Morsch, who returned to Kansas City last Saturday after two weeks in Haiti, said it could be a generation at least before the Haiti can recover.

“I have never thought of any disaster in the world that would take that long,” he added.

He said Haitians with terrible wounds were still coming into clinics three weeks after the earthquake.

“They just couldn’t get down out of the mountains and get a ride in to where our teams were,” he said.

He said 3 million Haitians are affected and 1 million of those are homeless. He said other disasters, such as Katrina in New Orleans and the earthquake in China, occurred in developed countries with significant resources and ability to respond.

“I believe it’s the worst disaster in modern history or at least in my lifetime,” he said, “So much suffering concentrated in such a small area.”

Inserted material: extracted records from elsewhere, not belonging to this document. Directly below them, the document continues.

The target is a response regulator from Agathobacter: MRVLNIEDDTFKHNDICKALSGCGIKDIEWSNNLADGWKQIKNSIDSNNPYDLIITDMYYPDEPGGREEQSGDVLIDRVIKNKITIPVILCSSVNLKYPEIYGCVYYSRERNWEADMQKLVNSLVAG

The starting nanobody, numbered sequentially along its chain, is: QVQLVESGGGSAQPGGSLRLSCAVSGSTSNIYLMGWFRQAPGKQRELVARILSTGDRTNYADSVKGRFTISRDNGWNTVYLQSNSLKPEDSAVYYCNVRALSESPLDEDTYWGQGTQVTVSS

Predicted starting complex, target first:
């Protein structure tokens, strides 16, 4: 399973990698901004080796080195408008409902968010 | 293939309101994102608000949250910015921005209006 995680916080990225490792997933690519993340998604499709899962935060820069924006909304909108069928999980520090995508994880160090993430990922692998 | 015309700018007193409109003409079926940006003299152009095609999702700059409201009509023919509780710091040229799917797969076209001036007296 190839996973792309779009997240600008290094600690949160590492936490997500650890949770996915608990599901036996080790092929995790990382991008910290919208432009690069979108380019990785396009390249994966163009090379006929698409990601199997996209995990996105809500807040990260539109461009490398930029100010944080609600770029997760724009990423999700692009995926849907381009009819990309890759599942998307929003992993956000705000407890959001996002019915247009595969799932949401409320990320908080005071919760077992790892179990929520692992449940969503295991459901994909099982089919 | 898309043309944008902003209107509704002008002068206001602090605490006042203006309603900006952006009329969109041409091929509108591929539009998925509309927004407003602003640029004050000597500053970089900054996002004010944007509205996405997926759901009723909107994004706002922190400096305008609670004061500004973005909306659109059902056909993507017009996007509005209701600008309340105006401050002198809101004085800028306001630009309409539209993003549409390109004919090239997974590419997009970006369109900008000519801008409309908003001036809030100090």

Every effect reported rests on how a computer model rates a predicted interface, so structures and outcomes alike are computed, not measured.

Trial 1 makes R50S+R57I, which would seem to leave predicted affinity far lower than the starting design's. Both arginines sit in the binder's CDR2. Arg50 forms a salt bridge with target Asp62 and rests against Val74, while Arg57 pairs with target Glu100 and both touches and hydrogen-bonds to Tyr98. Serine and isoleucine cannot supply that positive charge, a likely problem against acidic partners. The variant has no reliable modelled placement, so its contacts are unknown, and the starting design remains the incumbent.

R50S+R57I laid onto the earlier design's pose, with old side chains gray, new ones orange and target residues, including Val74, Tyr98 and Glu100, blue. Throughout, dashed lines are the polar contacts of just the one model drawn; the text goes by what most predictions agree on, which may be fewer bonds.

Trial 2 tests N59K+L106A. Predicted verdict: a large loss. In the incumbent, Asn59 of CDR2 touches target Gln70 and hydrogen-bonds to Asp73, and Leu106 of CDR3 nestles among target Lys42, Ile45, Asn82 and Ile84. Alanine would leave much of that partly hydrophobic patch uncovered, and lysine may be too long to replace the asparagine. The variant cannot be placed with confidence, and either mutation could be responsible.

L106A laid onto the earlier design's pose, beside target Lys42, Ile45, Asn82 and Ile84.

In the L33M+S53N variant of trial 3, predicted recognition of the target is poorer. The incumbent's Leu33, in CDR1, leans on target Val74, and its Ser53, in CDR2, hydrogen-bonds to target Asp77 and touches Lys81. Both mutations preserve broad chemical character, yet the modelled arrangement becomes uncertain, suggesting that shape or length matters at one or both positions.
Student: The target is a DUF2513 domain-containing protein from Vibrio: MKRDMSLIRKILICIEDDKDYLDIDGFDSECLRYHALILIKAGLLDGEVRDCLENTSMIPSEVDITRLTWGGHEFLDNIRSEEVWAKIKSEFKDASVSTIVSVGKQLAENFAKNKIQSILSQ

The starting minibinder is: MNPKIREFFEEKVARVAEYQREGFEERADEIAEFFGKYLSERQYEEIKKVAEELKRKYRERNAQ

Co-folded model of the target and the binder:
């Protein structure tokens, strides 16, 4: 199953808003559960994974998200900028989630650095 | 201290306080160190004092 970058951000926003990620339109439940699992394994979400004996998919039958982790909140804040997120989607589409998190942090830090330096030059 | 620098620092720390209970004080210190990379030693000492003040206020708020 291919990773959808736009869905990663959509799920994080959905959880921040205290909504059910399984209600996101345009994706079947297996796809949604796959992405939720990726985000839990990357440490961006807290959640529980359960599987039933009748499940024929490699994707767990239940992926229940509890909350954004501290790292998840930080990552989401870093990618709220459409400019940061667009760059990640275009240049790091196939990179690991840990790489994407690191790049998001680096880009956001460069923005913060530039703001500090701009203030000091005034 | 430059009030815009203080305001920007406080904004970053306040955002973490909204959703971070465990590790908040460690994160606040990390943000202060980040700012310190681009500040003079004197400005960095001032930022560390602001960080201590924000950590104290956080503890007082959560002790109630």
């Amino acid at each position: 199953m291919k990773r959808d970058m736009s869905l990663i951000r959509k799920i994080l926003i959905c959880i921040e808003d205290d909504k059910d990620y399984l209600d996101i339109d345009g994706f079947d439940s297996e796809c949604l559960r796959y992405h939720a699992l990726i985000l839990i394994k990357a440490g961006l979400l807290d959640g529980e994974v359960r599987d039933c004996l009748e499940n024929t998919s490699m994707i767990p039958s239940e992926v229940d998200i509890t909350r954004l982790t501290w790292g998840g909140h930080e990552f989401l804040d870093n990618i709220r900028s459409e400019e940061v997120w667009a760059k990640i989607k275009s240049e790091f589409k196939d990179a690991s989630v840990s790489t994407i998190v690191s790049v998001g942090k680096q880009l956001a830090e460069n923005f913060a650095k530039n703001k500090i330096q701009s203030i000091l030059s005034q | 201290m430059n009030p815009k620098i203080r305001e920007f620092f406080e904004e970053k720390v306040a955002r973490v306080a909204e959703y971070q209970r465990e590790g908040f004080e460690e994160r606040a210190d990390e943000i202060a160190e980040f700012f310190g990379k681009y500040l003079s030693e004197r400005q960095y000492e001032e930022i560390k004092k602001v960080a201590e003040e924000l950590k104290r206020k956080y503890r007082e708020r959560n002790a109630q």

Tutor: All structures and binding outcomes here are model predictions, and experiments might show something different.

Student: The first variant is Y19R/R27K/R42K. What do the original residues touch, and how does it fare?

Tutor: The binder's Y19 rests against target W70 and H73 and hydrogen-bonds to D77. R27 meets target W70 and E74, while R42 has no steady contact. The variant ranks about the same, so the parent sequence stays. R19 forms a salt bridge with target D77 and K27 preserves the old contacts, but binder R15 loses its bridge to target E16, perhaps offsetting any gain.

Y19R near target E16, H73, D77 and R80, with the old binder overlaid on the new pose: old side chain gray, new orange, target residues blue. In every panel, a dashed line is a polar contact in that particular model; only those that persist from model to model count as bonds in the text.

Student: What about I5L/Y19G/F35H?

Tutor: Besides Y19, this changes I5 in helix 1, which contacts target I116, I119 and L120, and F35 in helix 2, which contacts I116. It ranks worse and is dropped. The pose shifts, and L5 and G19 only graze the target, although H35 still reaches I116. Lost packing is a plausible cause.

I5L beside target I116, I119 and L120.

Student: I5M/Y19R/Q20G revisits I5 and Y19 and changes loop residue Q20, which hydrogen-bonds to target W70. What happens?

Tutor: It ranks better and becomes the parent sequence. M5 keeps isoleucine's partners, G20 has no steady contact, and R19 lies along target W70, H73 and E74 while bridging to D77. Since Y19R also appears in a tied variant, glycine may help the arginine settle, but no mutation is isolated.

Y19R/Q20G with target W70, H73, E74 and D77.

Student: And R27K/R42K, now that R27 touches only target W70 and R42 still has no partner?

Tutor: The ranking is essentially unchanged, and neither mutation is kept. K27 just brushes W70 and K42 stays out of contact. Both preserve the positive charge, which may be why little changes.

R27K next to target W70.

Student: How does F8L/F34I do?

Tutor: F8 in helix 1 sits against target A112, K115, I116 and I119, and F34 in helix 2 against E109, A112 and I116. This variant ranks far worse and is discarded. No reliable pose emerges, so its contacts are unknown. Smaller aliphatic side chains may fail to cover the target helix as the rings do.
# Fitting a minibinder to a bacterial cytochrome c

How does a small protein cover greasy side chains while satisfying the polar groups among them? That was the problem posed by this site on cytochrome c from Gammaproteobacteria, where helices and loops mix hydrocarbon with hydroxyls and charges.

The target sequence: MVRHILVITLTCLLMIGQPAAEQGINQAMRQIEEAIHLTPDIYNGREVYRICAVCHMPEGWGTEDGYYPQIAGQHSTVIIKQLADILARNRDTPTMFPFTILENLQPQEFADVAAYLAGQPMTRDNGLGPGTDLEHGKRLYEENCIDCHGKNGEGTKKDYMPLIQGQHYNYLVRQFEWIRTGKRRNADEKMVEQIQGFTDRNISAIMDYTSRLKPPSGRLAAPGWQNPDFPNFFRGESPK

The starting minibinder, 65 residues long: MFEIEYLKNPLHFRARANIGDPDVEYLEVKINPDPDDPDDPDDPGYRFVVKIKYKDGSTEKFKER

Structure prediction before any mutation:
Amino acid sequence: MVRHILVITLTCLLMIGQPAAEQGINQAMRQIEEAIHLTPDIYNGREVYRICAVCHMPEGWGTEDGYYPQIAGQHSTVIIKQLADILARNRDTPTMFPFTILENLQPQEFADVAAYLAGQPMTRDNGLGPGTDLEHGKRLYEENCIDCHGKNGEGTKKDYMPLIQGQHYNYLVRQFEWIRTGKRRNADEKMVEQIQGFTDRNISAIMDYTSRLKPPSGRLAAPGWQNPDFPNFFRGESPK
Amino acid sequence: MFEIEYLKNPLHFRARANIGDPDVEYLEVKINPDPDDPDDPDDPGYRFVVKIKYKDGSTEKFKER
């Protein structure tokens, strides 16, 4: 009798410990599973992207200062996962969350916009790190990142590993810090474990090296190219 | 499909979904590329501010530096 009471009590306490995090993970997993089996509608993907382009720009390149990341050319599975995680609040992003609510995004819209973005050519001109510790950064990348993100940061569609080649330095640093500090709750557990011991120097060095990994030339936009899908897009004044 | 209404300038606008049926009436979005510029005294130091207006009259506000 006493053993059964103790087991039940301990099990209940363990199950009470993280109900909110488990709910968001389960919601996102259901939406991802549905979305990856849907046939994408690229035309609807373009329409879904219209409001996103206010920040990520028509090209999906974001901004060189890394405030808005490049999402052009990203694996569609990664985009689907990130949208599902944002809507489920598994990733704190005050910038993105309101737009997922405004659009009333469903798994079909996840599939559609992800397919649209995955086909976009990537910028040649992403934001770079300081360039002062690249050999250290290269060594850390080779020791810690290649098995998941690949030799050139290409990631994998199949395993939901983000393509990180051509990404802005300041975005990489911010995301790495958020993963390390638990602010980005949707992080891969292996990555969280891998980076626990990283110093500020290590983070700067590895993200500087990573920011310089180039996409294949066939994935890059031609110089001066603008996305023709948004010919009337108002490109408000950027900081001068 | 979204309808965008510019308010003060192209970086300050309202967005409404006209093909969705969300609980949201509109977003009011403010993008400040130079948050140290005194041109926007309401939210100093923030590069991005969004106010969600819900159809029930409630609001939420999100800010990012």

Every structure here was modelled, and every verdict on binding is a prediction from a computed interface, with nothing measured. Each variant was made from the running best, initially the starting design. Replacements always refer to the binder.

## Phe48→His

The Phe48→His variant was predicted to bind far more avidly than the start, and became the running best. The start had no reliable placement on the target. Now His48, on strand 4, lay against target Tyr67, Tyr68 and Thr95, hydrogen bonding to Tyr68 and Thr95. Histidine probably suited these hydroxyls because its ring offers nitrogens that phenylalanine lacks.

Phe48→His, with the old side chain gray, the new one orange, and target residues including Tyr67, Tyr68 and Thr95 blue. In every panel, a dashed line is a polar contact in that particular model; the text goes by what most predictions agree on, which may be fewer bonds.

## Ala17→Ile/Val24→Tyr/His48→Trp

He said the current relief effort has been hampered because there are only few access points available for aid to arrive.

“You don’t have multiple airports in Haiti to handle cargo planes,” he said, adding that it was taking five days for one cargo ship to unload because the port had been destroyed in the earthquake.

Morsch said he had seen a few U.S. television reports on the crisis in Haiti and sensed the frustration by reporters that aid was not getting to the people fast enough.

“If you were here you’d be thinking what a great job everybody is doing getting what aid out we were getting out,” he said. “It’s almost an impossible situation.”

He said there was only one major road coming into the country from the adjoining Dominican Republic.

“The world may have what Haiti needs,” Morsch said. “The question is how do you get it in there and get it distributed.”